>>>>>
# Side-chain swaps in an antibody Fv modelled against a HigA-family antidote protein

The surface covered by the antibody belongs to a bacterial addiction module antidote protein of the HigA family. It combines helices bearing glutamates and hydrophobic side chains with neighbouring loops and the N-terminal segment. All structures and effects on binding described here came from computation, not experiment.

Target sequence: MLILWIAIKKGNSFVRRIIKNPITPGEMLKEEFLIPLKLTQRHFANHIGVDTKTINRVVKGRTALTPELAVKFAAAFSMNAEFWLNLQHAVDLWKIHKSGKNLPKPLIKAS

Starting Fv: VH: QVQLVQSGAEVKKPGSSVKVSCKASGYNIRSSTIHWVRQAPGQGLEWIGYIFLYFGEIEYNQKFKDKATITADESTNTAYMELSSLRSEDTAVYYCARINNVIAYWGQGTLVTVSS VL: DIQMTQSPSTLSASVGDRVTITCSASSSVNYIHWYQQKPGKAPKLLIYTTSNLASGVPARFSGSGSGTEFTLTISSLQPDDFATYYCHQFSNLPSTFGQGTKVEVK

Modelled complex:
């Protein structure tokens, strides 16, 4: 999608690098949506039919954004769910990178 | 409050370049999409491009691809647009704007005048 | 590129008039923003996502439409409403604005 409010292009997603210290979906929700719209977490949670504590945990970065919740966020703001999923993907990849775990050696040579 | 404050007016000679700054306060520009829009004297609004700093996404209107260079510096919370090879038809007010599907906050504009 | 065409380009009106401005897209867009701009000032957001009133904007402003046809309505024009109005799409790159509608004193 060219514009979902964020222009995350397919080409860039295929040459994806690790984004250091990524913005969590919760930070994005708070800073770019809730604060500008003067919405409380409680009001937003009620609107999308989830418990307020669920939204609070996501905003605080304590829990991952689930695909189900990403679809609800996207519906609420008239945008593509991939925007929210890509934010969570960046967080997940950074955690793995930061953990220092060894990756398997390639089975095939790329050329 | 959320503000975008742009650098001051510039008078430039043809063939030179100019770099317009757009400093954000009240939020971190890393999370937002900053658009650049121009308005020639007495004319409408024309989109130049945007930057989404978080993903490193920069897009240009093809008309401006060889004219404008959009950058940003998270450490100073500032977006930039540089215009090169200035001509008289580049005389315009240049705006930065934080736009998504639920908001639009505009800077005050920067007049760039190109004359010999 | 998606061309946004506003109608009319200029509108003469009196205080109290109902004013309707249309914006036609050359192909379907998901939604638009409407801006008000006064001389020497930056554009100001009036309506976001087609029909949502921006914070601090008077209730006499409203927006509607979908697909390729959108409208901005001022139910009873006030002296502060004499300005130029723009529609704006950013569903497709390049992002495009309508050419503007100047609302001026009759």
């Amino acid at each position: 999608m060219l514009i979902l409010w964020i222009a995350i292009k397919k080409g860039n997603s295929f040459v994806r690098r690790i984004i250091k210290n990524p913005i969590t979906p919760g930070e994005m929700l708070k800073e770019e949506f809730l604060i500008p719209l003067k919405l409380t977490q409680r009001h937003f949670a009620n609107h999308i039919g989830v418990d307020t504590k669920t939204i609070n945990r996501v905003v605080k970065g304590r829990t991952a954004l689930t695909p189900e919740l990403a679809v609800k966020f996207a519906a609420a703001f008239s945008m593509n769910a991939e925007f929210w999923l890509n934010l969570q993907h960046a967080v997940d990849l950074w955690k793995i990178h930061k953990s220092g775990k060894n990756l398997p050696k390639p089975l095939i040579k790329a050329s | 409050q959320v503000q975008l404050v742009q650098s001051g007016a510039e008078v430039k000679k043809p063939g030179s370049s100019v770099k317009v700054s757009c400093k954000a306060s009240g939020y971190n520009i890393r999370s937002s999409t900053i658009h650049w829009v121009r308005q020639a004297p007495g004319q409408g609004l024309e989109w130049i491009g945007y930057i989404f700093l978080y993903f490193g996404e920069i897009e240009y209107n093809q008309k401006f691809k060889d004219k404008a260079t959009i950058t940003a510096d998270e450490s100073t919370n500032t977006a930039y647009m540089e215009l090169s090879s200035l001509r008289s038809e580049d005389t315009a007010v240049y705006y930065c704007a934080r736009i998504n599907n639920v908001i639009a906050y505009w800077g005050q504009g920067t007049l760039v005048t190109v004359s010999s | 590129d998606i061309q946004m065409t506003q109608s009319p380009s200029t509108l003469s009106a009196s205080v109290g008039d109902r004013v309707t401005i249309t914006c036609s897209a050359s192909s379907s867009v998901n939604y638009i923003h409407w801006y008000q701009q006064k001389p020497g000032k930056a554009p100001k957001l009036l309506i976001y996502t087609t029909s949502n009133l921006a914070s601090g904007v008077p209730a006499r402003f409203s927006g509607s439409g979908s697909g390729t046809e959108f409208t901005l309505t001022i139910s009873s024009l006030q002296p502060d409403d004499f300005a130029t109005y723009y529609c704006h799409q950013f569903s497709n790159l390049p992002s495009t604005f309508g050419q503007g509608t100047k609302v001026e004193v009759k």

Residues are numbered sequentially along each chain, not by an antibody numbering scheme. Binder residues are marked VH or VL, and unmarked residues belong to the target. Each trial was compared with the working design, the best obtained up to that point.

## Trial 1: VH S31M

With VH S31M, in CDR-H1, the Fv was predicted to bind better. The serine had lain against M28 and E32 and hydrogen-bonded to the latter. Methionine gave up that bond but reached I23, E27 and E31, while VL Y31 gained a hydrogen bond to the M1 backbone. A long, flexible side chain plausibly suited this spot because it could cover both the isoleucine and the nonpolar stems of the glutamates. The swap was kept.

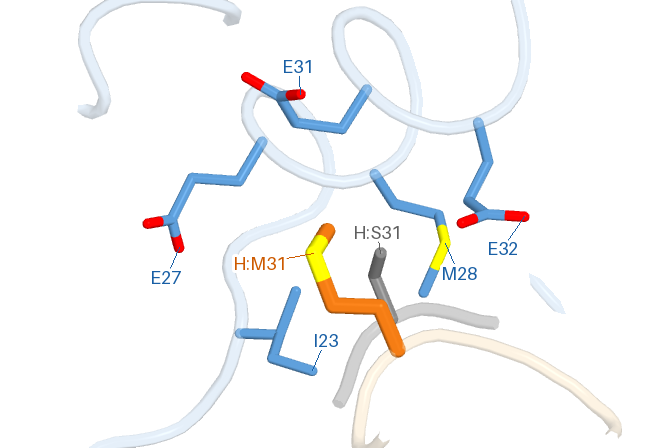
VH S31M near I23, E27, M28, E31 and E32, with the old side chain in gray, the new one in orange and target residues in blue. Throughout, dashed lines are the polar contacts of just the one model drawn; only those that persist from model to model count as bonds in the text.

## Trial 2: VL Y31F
<<<<<
▶ [PROBLEM REQUIREMENTS]
Would you copy every line of the entries in which "antidote" appears?

▶ [SOLUTION TO THIS EXERCISE]
# Side-chain swaps in an antibody Fv modelled against a HigA-family antidote protein
The surface covered by the antibody belongs to a bacterial addiction module antidote protein of the HigA family. It combines helices bearing glutamates and hydrophobic side chains with neighbouring loops and the N-terminal segment. All structures and effects on binding described here came from computation, not experiment.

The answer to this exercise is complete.